In post industrial society there is no faith in the omnipotence of science. This is partly due to the fact that humanity is faced with the negative consequences of its own activities. For this reason, “environmental values” come to the fore, and this means not only a careful attitude towards nature, but also an attentive attitude to the balance and harmony necessary for the adequate development of society.

The basis of post-industrial society is information, which in turn gave rise to another type of society - informational. According to supporters of the theory of the information society, a completely new society is emerging, characterized by processes that are opposite to those that took place in the previous phases of the development of societies even in the 20th century.
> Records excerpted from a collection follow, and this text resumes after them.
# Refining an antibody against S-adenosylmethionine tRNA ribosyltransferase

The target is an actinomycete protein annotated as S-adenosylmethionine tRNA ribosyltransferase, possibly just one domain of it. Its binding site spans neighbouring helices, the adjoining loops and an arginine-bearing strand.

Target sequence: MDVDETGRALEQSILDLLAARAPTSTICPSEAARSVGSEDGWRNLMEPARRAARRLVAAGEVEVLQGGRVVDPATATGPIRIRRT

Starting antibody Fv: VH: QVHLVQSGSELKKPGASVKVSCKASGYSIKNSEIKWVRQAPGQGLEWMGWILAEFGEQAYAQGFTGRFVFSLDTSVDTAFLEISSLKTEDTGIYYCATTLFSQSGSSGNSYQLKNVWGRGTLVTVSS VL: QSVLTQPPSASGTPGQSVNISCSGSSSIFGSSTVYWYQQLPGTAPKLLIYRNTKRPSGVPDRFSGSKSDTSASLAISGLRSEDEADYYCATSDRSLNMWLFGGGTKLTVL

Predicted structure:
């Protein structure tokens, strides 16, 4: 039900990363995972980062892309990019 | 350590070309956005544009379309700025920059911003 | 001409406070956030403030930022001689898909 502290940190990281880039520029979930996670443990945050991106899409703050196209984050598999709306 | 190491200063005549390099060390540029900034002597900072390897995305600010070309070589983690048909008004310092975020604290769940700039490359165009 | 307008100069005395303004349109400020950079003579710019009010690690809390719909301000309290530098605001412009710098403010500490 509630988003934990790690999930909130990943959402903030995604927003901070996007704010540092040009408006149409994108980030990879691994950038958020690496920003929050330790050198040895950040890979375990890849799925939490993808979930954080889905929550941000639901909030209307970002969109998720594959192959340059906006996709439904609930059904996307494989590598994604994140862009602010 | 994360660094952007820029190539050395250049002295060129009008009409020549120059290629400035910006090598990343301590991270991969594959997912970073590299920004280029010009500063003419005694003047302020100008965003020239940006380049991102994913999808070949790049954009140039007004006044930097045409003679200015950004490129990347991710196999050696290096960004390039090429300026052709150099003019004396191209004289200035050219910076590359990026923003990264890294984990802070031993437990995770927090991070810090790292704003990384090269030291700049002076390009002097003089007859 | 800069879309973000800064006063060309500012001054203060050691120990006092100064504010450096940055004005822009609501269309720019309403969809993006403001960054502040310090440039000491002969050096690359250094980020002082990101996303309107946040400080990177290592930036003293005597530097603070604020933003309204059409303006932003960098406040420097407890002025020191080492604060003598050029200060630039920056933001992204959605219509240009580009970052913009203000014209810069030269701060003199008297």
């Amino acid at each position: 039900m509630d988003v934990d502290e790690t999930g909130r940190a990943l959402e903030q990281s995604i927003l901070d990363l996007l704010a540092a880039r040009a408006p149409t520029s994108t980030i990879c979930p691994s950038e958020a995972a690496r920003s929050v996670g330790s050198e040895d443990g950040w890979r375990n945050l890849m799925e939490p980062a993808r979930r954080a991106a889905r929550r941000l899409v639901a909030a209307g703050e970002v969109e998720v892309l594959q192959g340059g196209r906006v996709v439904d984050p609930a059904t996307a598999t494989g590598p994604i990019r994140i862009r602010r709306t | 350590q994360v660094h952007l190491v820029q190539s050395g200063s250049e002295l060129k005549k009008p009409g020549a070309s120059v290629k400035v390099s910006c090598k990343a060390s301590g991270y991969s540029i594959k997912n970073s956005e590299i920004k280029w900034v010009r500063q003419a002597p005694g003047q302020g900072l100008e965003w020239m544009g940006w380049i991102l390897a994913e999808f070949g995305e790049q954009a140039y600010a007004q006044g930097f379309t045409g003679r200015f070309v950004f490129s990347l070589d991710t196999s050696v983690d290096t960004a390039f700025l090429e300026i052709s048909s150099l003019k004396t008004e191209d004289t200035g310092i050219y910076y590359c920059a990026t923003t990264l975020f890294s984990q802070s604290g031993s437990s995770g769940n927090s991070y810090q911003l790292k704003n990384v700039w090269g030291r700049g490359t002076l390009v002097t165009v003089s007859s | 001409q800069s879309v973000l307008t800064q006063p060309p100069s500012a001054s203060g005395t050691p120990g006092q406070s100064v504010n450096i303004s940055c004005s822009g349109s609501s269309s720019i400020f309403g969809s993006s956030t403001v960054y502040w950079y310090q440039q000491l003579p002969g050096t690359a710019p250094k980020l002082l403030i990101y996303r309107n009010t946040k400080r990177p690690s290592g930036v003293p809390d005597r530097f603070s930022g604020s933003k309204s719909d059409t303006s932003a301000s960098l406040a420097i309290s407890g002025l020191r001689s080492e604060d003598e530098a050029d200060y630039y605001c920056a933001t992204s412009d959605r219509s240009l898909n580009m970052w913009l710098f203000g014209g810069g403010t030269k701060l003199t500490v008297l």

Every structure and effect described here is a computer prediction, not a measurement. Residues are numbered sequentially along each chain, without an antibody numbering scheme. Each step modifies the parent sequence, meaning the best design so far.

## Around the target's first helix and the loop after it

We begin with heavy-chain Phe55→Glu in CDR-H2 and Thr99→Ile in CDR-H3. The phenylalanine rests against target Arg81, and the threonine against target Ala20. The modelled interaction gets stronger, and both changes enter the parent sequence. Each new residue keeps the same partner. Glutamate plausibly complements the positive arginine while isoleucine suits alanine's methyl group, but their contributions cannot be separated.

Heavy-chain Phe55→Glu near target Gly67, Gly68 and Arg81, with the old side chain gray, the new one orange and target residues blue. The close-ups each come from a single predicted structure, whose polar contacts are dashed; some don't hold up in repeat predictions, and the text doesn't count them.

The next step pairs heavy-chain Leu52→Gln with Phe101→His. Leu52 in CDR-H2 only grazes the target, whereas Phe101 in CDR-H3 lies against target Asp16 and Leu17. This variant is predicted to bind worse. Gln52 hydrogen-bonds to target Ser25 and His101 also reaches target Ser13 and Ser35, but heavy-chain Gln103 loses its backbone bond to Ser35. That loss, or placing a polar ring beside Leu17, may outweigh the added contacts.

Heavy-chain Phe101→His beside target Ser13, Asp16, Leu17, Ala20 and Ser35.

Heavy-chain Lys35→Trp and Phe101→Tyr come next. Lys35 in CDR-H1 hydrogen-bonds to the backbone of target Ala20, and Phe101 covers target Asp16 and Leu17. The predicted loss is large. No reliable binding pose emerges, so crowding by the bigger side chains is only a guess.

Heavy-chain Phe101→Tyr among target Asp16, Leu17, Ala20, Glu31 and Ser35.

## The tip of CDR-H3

For example, instead of centralization there is regionalization, instead of hierarchization and bureaucratization - democratization, instead of concentration - disaggregation, instead of standardization - individualization. All these processes are driven by information technology.

People offering services either provide information or use it. For example, teachers transfer knowledge to students, repairmen use their knowledge to maintain equipment, lawyers, doctors, bankers, pilots, designers sell clients their specialized knowledge of laws, anatomy, finance, aerodynamics and color ranges. They do not produce anything, unlike factory workers in an industrial society. Instead, they transfer or use knowledge to provide services for which others are willing to pay.
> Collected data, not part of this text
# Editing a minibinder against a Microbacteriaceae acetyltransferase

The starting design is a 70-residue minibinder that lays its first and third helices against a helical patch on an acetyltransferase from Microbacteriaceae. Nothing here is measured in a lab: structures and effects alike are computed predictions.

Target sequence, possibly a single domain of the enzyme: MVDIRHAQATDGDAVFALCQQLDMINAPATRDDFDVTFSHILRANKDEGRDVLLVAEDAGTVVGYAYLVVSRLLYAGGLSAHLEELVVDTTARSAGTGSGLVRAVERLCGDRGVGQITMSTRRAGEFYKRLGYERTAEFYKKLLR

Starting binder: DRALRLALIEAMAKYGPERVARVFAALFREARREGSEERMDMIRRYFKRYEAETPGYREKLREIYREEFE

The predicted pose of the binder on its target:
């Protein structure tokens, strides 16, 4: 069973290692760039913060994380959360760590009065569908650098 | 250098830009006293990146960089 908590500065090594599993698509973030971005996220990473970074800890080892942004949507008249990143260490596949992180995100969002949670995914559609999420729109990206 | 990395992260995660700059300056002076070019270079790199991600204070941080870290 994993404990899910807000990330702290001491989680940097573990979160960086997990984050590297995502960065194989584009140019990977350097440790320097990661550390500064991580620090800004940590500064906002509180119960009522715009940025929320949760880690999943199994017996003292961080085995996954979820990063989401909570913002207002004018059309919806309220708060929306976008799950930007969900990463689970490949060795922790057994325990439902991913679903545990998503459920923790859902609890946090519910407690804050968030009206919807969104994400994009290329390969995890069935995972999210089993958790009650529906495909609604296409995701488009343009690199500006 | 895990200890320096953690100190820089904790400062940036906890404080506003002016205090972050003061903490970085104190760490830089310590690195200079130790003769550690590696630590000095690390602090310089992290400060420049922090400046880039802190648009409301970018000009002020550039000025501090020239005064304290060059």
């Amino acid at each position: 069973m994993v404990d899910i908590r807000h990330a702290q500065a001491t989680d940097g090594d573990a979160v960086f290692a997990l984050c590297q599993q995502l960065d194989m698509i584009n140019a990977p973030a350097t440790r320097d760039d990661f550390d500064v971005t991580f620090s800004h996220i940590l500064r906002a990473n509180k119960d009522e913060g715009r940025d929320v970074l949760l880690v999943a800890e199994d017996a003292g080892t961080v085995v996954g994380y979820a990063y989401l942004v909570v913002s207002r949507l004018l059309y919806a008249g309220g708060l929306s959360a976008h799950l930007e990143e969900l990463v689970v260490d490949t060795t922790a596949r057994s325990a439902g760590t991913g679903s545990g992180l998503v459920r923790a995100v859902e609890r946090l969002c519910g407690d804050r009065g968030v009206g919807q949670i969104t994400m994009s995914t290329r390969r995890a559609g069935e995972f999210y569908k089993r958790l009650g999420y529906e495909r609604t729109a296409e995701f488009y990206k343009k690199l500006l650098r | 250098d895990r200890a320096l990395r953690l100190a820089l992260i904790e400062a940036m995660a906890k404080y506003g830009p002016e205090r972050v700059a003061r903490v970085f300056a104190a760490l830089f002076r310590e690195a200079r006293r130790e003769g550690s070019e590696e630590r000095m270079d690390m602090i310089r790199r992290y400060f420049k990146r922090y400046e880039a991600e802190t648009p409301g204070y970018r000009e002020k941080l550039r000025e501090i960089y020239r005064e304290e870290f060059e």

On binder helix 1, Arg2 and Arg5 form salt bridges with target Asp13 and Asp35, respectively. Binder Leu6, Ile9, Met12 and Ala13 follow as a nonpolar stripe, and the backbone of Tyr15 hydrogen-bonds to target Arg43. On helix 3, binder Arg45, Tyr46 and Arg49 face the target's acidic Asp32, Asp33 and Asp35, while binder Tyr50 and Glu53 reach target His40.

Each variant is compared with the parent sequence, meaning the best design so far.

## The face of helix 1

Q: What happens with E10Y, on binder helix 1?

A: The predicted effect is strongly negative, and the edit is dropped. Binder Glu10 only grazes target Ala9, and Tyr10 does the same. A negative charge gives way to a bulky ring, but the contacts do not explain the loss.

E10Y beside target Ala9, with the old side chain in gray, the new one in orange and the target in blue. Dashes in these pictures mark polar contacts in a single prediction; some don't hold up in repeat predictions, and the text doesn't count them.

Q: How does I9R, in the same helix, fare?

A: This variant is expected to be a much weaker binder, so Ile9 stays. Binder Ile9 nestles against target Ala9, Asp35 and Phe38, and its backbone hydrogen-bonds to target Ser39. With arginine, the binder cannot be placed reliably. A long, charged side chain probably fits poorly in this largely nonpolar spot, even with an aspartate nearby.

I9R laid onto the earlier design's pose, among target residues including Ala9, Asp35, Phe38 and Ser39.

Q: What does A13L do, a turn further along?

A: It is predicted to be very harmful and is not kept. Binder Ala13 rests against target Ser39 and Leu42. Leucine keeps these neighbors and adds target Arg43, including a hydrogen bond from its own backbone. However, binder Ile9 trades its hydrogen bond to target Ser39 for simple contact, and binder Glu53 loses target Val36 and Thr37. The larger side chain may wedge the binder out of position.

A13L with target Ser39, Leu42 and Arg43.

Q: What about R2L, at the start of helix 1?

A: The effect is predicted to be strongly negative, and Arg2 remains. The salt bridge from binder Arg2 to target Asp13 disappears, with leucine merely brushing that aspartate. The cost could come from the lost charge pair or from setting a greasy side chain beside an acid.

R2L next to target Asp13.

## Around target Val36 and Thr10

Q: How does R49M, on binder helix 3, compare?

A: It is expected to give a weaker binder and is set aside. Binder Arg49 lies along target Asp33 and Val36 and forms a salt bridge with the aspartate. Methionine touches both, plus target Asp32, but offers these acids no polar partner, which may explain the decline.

Researchers are already using the term " virtual society" to describe the modern type of society, formed and developing under the influence information technologies, especially Internet technologies. The virtual, or possible, world has become new reality due to the computer boom that has swept society. Virtualization (replacement of reality with a se simulation/image) of society, researchers note, is total, since all the elements that make up society are virtualized, significantly changing their appearance, their status and role.

Post-industrial society is also defined as a society " post-economic", "post-labor", i.e. a society in which the economic subsystem loses its decisive significance, and labor ceases to be the basis of all social relations. In a post-industrial society, a person loses his economic essence and is no longer considered as “economic man”; he focuses on new, “postmaterialist” values. The emphasis is shifting to social and humanitarian problems, and the priority issues are the quality and safety of life, the self-realization of the individual in various social spheres, in connection with which new criteria for welfare and social well-being are being formed.
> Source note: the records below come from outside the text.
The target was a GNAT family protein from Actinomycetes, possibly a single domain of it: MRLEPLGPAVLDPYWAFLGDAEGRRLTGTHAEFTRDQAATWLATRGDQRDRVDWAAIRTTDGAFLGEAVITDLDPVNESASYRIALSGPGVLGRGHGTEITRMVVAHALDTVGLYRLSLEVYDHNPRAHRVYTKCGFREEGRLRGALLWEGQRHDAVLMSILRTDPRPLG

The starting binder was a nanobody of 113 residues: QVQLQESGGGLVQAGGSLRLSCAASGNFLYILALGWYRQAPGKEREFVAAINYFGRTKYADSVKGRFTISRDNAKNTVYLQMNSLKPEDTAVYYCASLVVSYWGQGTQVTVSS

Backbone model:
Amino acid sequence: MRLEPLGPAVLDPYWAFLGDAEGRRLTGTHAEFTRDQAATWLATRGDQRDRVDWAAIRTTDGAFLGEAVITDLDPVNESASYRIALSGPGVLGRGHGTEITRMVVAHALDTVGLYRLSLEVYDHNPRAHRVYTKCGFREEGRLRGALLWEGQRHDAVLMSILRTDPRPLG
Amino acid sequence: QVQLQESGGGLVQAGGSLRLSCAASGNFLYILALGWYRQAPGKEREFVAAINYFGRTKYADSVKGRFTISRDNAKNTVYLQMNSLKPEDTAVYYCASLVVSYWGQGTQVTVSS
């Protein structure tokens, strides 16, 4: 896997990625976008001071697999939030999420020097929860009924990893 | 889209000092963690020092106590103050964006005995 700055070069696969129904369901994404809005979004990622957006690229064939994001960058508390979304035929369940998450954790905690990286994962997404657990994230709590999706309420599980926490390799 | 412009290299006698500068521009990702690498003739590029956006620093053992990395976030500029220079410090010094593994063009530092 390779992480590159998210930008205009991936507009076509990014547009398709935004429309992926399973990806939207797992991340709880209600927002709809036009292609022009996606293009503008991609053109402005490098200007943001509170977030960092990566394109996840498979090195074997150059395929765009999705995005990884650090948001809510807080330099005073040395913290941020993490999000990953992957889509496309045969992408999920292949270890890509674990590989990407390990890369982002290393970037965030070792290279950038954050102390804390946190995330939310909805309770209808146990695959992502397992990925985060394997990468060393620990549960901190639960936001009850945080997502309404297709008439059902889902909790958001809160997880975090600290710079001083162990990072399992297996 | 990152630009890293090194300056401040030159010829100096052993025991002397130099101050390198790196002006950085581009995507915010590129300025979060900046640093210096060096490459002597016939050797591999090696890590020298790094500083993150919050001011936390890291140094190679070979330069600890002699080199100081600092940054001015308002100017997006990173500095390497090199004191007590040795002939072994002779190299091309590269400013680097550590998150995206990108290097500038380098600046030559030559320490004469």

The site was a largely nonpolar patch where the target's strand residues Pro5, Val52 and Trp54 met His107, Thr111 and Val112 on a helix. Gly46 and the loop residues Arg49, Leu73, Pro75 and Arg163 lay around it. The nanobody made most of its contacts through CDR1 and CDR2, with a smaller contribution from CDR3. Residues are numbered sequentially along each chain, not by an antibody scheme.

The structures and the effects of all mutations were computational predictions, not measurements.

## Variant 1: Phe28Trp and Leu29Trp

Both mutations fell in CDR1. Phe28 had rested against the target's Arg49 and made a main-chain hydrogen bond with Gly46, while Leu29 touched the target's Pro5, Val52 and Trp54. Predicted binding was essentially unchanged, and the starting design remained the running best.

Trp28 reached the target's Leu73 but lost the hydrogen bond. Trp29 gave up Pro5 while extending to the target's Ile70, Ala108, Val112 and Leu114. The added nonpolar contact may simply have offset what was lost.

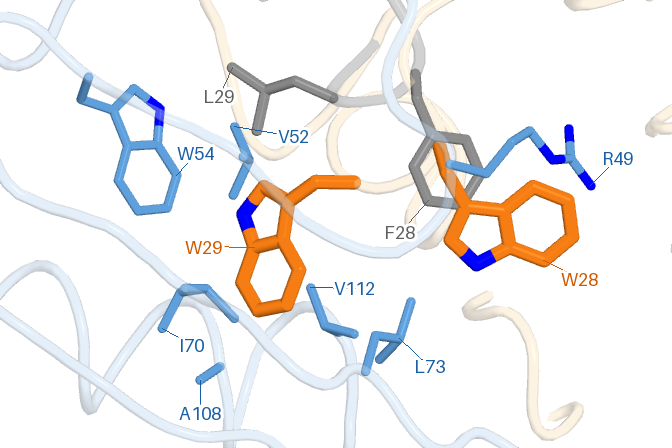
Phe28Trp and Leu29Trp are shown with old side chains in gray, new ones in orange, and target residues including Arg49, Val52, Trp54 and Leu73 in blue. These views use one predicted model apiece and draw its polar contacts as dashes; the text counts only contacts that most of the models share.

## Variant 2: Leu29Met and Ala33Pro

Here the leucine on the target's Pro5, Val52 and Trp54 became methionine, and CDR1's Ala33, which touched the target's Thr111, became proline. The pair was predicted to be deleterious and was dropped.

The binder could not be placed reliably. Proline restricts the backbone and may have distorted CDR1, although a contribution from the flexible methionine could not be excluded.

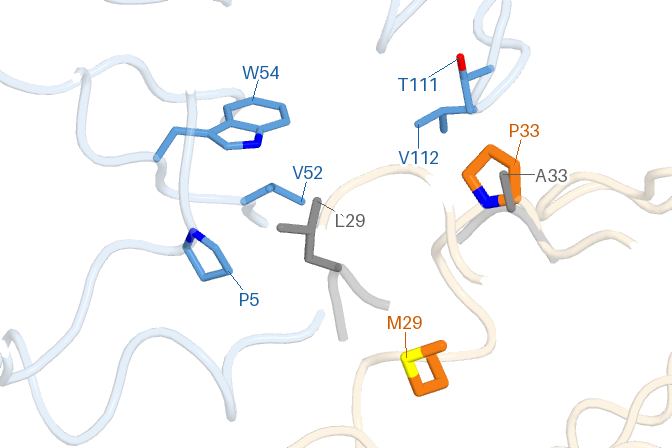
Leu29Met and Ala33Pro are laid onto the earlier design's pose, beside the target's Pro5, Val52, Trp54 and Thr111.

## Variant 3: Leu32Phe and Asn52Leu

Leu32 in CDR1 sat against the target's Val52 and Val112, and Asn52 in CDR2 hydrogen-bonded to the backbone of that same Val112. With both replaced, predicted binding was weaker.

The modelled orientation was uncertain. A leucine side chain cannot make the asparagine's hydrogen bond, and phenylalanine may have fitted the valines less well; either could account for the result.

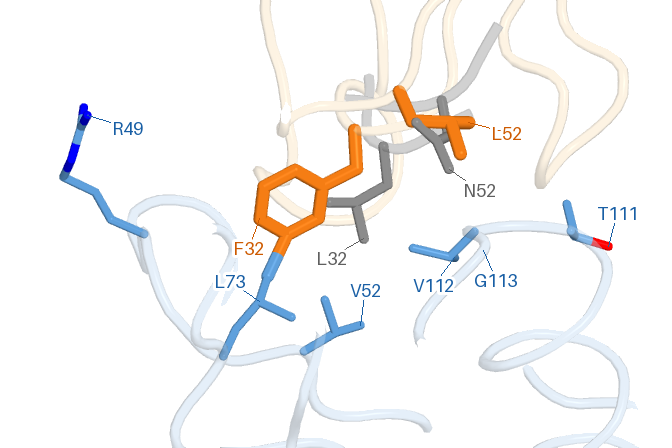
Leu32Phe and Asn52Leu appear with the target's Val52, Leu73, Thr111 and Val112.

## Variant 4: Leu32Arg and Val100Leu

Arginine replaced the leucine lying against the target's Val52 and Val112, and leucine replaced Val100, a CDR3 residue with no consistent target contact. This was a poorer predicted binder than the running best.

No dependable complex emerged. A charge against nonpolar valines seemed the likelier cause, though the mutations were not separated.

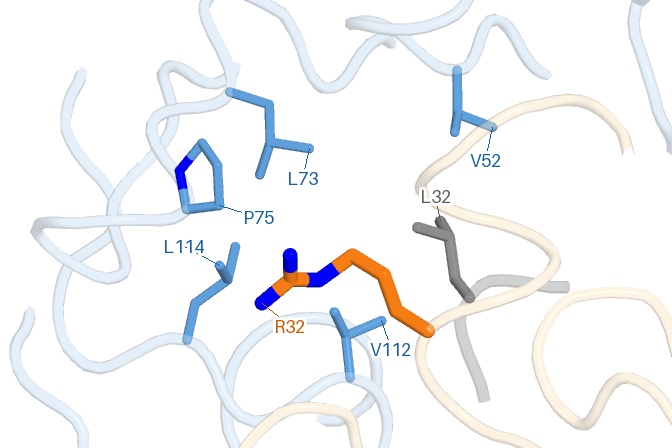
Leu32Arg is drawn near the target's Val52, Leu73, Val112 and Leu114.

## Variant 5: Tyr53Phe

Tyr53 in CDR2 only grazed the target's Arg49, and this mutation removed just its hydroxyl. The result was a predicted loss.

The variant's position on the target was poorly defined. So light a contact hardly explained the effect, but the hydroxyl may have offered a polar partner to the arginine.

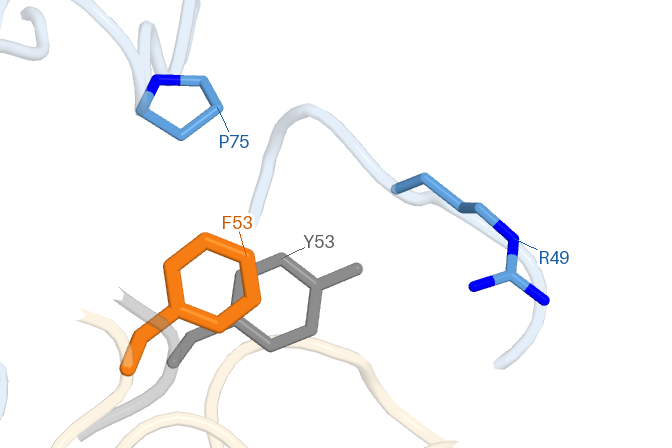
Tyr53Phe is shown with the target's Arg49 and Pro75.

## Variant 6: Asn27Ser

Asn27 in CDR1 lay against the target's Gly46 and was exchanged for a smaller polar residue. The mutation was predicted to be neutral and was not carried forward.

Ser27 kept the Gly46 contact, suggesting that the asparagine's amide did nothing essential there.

According to the concept of post-economic society, developed by the Russian scientist V.L. Inozemtsev, in a post-economic society, in contrast to an economic society focused on material enrichment, the main goal for most people is the development of their own personality.

The theory of post-economic society is associated with a new periodization of human history, in which three large-scale eras can be distinguished - pre-economic, economic and post-economic. This periodization is based on two criteria: type human activity and the nature of the relationship between the interests of the individual and society. The post-economic type of society is defined as a type of social structure where human economic activity becomes more intense and complex, but is no longer determined by its material interests, and is not set by traditionally understood economic feasibility. The economic basis of such a society is formed by the destruction of private property and a return to personal property, to the state of non-alienation of the worker from the tools of production. Post-economic society is characterized by new type social confrontation - the confrontation between the information-intellectual elite and all people who are not included in it, engaged in the sphere of mass production and, due to this, pushed to the periphery of society. However, each member of such a society has the opportunity to enter the elite himself, since membership in the elite is determined by abilities and knowledge.